AMSTAT Consulting analyzed hourly gas usage across three climate zones to help a utility prioritize decommissioning zones. The client lacked detailed data on variation by appliance type, housing stock, and weather. The firm processed smart meter data from 1.2 million households, enriched with GIS-based building and income data. Variables included hourly therms used, appliance load signatures, zip code, and real-time weather. It applied time-series decomposition and clustering to isolate early-morning heating spikes and evening cooking peaks. Cross-validation with building permit data confirmed appliance age as a strong predictor of gas dependence.
A key challenge was disaggregating end uses without intrusive sensors. The team resolved this by training a machine learning model on submetered pilot data to recognize appliance load signatures. This resulted in a market-ready model for appliance-level gas load forecasting using smart meter and climate data. It developed GIS-linked dashboards that visualize end-use risk zones and estimate avoided pressure loss under transition scenarios.

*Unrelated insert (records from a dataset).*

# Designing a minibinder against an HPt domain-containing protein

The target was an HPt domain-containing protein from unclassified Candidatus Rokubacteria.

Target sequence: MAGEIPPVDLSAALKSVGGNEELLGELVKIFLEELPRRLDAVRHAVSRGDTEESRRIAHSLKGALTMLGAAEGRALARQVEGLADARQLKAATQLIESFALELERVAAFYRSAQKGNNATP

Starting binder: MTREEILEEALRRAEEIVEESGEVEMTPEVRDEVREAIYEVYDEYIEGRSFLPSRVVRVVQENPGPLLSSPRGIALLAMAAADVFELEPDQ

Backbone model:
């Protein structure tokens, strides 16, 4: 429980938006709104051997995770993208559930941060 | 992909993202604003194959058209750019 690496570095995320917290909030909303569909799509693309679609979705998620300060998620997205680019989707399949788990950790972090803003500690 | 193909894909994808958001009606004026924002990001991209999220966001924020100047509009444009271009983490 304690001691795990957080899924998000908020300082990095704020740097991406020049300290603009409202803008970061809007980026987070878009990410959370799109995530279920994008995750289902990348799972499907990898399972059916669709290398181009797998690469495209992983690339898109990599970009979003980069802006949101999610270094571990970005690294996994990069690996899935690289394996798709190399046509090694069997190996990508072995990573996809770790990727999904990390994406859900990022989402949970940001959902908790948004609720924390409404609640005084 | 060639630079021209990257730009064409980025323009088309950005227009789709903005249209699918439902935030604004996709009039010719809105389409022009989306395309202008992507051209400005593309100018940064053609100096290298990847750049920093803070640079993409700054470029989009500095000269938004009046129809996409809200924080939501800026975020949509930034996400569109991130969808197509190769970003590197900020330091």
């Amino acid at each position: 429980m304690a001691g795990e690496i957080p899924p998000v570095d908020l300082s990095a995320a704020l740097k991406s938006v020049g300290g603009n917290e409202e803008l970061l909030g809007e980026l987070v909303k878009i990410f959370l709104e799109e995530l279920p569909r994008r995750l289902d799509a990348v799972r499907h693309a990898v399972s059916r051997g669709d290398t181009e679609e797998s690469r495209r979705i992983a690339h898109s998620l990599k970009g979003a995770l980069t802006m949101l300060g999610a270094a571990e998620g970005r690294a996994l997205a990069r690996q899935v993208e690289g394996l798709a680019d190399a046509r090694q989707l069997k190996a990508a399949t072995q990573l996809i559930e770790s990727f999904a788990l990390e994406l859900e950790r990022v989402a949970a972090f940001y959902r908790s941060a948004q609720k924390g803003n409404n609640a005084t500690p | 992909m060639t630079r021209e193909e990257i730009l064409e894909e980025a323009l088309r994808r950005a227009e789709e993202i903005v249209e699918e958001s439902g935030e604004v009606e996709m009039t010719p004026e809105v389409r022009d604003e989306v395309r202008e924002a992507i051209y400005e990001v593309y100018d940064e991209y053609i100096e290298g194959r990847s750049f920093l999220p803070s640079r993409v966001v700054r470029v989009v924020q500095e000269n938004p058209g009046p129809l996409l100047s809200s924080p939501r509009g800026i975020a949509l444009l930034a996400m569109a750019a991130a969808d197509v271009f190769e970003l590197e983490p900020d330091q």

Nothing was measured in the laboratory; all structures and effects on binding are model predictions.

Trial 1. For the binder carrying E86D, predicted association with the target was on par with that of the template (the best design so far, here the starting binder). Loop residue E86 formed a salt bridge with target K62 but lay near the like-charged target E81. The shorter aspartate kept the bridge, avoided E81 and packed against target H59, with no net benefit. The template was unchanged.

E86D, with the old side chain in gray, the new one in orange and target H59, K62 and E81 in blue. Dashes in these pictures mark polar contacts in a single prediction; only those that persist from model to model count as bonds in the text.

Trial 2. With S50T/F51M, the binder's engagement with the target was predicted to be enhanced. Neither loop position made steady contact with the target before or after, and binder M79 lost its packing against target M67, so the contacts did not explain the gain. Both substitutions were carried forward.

The firm used hydraulic simulations to estimate pipeline impacts under different decommissioning sequences, tied to daily peak-use profiles.

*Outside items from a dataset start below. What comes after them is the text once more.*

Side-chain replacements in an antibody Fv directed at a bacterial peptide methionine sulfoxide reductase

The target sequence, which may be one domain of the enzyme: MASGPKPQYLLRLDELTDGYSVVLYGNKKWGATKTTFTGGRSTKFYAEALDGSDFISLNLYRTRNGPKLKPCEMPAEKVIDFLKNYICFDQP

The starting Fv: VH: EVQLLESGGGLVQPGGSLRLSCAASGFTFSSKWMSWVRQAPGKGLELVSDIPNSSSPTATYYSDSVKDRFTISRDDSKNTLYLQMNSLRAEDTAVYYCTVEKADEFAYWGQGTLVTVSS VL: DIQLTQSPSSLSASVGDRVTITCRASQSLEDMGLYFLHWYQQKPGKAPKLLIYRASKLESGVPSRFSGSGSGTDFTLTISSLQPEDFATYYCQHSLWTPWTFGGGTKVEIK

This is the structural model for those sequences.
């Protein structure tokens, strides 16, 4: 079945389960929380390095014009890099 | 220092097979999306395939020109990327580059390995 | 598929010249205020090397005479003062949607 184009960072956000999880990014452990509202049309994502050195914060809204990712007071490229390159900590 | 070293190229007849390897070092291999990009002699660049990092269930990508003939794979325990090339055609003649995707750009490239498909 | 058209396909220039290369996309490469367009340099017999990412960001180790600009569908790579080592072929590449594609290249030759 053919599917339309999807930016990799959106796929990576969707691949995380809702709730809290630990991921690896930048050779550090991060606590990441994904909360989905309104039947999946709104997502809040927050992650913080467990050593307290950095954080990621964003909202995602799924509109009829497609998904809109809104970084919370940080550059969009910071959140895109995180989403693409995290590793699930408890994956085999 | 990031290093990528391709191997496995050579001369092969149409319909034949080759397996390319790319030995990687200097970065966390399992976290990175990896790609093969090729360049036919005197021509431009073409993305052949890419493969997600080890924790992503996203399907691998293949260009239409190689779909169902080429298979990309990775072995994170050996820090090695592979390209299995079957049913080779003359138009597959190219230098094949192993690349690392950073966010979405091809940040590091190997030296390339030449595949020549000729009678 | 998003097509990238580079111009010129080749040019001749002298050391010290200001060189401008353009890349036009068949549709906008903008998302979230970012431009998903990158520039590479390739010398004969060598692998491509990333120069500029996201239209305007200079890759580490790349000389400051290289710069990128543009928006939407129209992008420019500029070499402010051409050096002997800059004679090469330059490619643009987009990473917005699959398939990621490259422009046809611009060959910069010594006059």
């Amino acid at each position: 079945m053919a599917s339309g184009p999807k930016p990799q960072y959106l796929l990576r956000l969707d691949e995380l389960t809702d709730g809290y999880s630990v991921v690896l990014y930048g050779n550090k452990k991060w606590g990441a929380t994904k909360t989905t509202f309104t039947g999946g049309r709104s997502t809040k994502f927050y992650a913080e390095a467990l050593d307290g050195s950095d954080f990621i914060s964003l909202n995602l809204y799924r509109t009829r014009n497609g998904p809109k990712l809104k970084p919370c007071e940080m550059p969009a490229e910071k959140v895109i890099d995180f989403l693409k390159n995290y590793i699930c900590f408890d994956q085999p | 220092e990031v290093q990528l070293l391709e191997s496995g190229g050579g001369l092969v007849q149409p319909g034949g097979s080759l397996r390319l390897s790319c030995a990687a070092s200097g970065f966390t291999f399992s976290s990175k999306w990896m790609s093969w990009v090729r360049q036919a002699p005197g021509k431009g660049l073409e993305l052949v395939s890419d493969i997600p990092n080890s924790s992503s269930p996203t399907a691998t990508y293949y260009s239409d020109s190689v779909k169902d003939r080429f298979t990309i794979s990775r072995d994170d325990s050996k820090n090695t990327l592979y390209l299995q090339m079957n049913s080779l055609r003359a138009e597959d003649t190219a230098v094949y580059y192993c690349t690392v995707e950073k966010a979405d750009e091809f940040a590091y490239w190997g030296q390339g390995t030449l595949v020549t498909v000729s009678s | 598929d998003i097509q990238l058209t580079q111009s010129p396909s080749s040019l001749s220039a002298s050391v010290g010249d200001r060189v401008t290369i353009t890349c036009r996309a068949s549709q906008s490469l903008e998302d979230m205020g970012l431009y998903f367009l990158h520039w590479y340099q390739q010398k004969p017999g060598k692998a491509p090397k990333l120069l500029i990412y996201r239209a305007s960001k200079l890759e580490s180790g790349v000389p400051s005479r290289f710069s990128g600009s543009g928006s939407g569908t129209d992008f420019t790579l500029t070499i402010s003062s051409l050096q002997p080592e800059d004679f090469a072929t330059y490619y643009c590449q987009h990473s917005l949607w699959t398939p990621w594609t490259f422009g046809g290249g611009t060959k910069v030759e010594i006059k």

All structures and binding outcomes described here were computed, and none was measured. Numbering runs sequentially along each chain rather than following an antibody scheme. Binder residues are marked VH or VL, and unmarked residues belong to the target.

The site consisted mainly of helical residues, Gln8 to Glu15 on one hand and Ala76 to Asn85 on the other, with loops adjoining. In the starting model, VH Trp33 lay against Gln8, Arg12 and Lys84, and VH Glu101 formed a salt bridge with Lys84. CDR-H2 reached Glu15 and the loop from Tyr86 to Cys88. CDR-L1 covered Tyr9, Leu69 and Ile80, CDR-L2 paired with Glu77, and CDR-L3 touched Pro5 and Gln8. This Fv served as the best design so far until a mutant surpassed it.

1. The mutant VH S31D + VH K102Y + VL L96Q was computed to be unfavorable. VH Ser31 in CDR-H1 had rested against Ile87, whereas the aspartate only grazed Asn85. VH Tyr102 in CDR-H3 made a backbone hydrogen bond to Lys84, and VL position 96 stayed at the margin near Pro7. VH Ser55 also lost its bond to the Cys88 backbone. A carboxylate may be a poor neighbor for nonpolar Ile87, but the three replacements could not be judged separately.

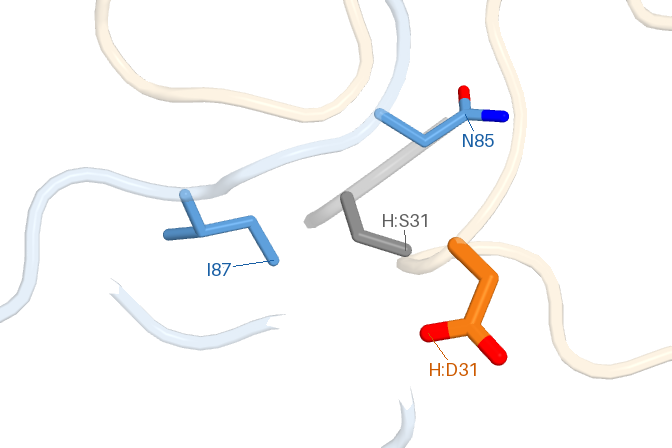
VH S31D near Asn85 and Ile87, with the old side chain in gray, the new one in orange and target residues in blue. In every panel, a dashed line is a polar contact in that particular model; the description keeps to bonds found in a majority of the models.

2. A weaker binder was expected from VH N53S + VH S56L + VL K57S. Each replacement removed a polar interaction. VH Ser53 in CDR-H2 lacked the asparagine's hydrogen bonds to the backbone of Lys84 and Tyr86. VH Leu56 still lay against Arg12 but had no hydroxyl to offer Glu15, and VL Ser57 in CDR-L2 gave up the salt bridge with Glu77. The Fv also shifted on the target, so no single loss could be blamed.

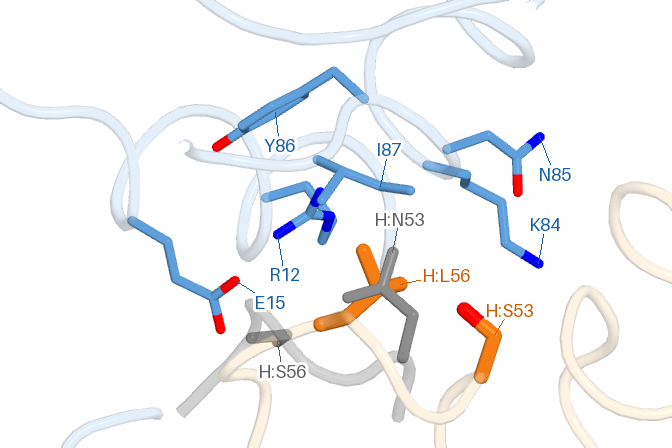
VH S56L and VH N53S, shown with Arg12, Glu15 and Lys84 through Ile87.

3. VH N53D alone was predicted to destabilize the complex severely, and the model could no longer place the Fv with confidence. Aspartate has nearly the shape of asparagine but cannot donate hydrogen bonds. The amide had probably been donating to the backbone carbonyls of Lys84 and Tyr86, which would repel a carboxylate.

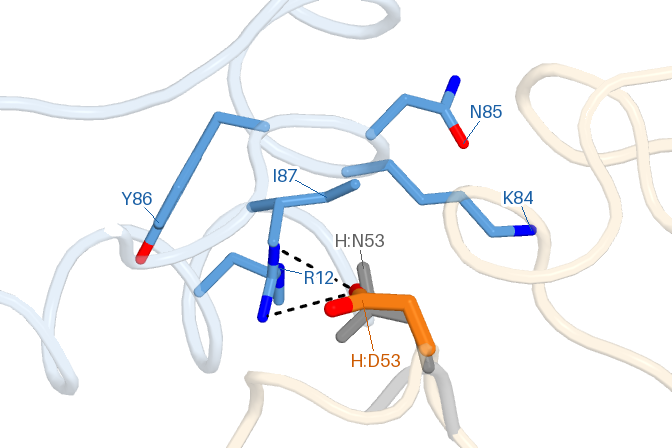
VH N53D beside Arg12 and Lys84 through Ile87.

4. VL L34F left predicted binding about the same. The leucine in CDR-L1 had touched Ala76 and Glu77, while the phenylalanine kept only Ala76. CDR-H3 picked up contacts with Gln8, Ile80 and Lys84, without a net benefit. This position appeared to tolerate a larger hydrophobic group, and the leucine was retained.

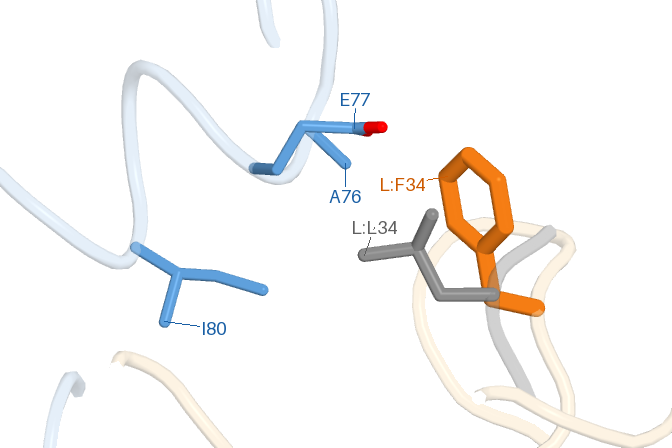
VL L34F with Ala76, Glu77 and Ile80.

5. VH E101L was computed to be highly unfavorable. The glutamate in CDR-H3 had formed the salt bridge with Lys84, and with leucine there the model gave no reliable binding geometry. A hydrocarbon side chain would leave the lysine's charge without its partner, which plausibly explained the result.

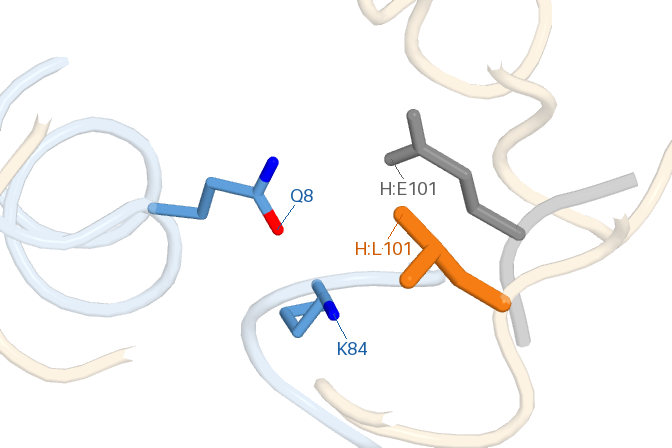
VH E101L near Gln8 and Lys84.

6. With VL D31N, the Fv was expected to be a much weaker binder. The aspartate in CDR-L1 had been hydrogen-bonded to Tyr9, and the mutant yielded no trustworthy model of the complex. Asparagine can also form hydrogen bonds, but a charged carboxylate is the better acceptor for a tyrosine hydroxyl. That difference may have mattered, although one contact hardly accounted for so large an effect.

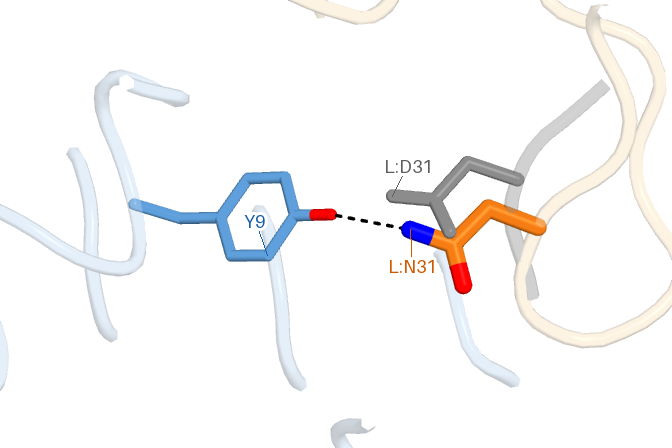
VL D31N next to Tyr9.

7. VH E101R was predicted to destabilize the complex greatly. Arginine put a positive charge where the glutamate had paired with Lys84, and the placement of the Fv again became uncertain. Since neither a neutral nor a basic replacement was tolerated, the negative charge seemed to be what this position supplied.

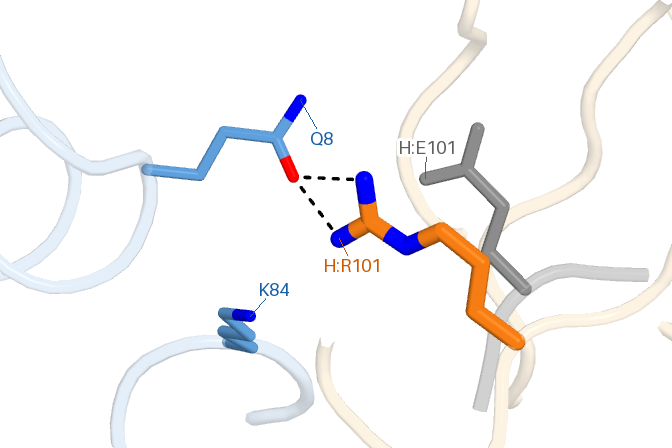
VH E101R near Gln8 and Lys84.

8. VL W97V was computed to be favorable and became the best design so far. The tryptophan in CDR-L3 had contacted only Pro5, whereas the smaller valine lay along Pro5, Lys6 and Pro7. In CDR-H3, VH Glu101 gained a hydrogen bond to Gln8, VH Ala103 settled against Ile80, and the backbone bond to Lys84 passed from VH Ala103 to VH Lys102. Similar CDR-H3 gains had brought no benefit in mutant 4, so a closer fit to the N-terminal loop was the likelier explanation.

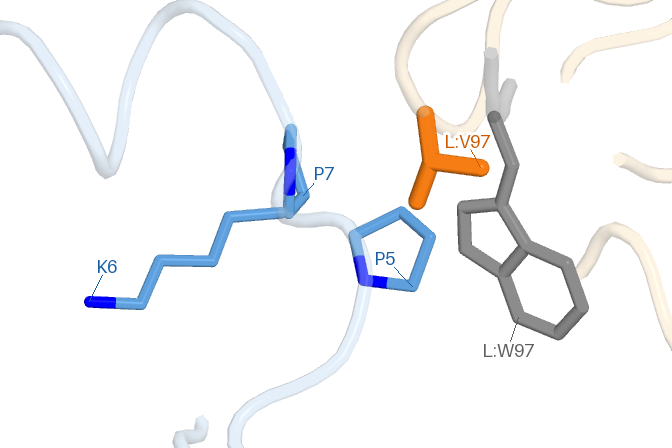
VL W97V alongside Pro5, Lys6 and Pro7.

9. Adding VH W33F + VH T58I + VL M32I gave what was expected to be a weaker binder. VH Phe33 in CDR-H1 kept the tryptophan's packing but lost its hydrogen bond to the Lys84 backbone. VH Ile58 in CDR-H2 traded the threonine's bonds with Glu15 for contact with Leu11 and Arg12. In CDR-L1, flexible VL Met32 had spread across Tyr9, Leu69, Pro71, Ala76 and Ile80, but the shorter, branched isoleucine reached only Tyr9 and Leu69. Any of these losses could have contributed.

The client used results to map phased retirement zones and guide targeted heat pump adoption. The study supported new rebate designs for electric stoves based on gas-use clustering in cooking-dominant regions. It informed the agency’s outreach campaigns, helping shift public perception in persistently high-use neighborhoods. The client adopted the usage profiles as standard inputs for future decarbonization and demand response modeling.